Kritisieren heißt nicht sezieren, sondern das große Ganze im Blick zu haben. Nehmen wir einmal ein Konzert. Ludwig van Beethoven sagte einmal: „Eine falsche Note zu spielen ist unwichtig, aber ohne Leidenschaft zu spielen, ist unverzeihlich!“ Ein Kritiker wird immer im Blick haben, ob Leidenschaft im Spiel ist und die Musiker das Publikum dadurch erreichen. Oder ob etwas an der Performance nicht stimmt, obwohl keine musikalischen Schwächen erkennbar sind. Dies könnte der Fall sein, wenn sich die Musiker zu sehr in eine Routine hineingespielt haben. Auf der anderen Seite ist es möglich, dass an einer Stelle eine kleine Panne passiert, das Konzert aber insgesamt ganz wunderbar ist. In einem solchen Fall geht es darum, die Atmosphäre des Konzerts zu vermitteln. Dann kann ein uneitler Kritiker, der nicht beweisen muss, dass er die kleine Unsauberkeit bemerkt hat, auf eine Erwähnung derselben verzichten. Um nicht einen Wurm zu einer Schlange mutieren zu lassen und dadurch das Gesamtbild zu verfälschen.

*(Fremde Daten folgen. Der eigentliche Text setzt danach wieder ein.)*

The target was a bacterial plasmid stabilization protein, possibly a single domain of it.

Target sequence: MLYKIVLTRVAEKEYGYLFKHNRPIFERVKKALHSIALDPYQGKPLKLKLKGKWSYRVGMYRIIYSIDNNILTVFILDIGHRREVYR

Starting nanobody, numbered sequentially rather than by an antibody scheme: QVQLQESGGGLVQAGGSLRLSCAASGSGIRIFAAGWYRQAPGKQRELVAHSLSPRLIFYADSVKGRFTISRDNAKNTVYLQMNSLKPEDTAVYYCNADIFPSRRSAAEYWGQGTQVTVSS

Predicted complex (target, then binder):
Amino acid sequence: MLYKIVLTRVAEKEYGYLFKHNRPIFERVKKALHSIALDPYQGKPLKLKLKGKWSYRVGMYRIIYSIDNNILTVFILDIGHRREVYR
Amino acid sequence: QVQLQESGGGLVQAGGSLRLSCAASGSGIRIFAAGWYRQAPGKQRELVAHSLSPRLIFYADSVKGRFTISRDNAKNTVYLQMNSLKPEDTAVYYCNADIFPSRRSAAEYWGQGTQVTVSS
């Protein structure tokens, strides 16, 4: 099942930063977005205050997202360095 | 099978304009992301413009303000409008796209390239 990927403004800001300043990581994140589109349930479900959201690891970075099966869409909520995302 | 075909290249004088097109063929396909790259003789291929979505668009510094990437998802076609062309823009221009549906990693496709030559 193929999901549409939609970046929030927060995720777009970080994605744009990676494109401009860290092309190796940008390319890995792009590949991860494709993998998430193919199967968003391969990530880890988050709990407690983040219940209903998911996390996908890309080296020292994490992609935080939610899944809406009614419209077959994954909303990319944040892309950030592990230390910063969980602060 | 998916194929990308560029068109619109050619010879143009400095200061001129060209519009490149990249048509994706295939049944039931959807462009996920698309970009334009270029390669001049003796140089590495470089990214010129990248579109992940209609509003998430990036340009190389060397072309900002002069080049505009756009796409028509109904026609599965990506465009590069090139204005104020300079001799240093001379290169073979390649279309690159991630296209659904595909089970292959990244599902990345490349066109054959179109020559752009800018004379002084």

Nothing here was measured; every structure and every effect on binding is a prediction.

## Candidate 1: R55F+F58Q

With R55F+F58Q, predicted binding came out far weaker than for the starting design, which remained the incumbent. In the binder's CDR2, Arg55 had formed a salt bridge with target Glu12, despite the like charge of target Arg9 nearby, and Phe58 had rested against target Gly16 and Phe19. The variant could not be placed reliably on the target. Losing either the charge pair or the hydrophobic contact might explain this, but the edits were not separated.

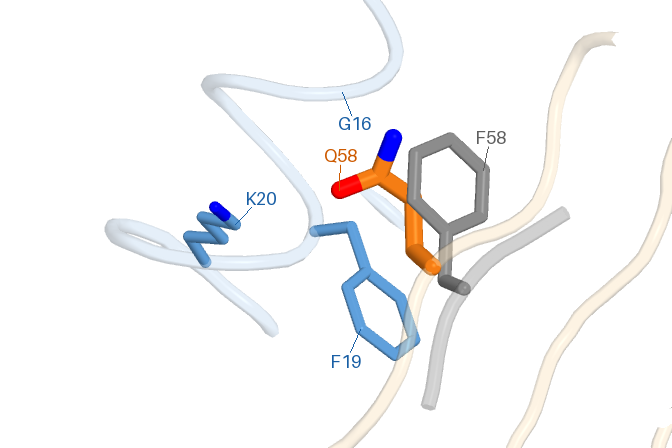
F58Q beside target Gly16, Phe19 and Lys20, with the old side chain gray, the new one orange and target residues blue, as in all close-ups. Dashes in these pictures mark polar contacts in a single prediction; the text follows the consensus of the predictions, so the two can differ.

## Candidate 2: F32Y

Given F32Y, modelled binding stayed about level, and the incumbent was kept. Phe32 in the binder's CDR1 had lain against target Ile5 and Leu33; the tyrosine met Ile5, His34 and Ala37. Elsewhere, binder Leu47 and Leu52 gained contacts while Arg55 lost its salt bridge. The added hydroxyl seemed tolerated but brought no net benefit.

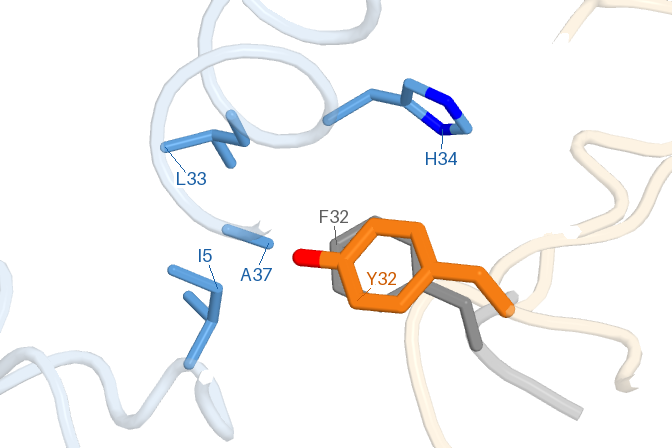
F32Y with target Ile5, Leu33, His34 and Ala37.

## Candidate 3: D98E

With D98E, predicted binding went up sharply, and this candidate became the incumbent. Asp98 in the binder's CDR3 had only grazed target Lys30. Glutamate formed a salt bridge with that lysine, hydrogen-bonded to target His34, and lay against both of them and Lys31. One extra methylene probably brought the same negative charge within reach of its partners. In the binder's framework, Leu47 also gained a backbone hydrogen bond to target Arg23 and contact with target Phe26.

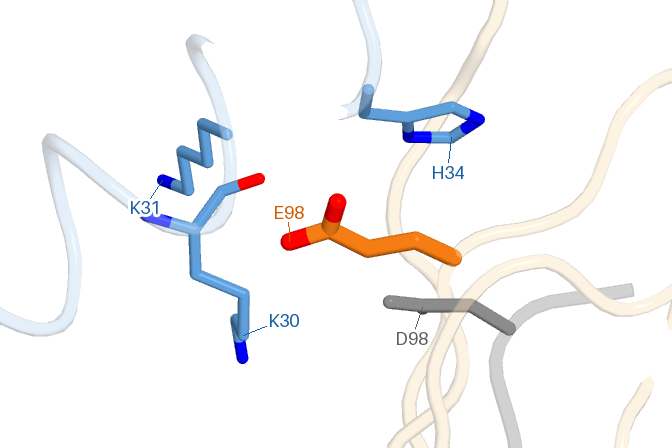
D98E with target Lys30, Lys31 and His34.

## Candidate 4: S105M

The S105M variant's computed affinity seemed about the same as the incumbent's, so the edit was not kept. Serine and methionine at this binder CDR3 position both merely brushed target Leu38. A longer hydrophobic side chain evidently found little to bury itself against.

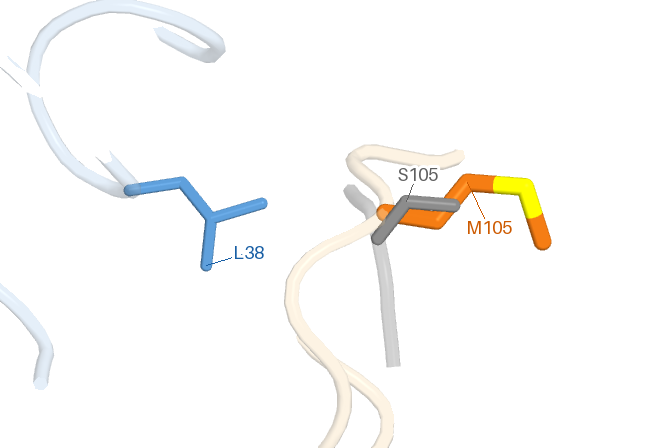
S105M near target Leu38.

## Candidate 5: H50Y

Freilich sehen erfahrene Kritiker, ob diejenigen, die sich als Künstler exponieren, ihr Handwerk auch verstehen, wieviel Eigenes das Werk beinhaltet, welche Ideen dahinterstecken und ob auch gehalten wird, was in der Eigenwerbung versprochen wurde. Ein Kritiker ist sich aber sehr wohl darüber bewusst, dass sein Urteil nicht der Weisheit letzter Schluss ist. Vielmehr gehört zu seinen Aufgaben, das Gespräch über Kunst und Kultur anzustoßen beziehungsweise aufrecht zu erhalten und dabei seine, bei höchst möglicher Objektivität, immer subjektive, aber eindeutige Haltung deutlich zu machen. Die nicht, wenn ein Fachmann um die Ecke kommt, wie ein Kartenhaus zusammenfallen darf. Über Kunst und Kultur lässt sich, wie wir wissen, trefflich streiten. Am besten mit Spaß und vielfältigen Erfahrungen im Hintergrund.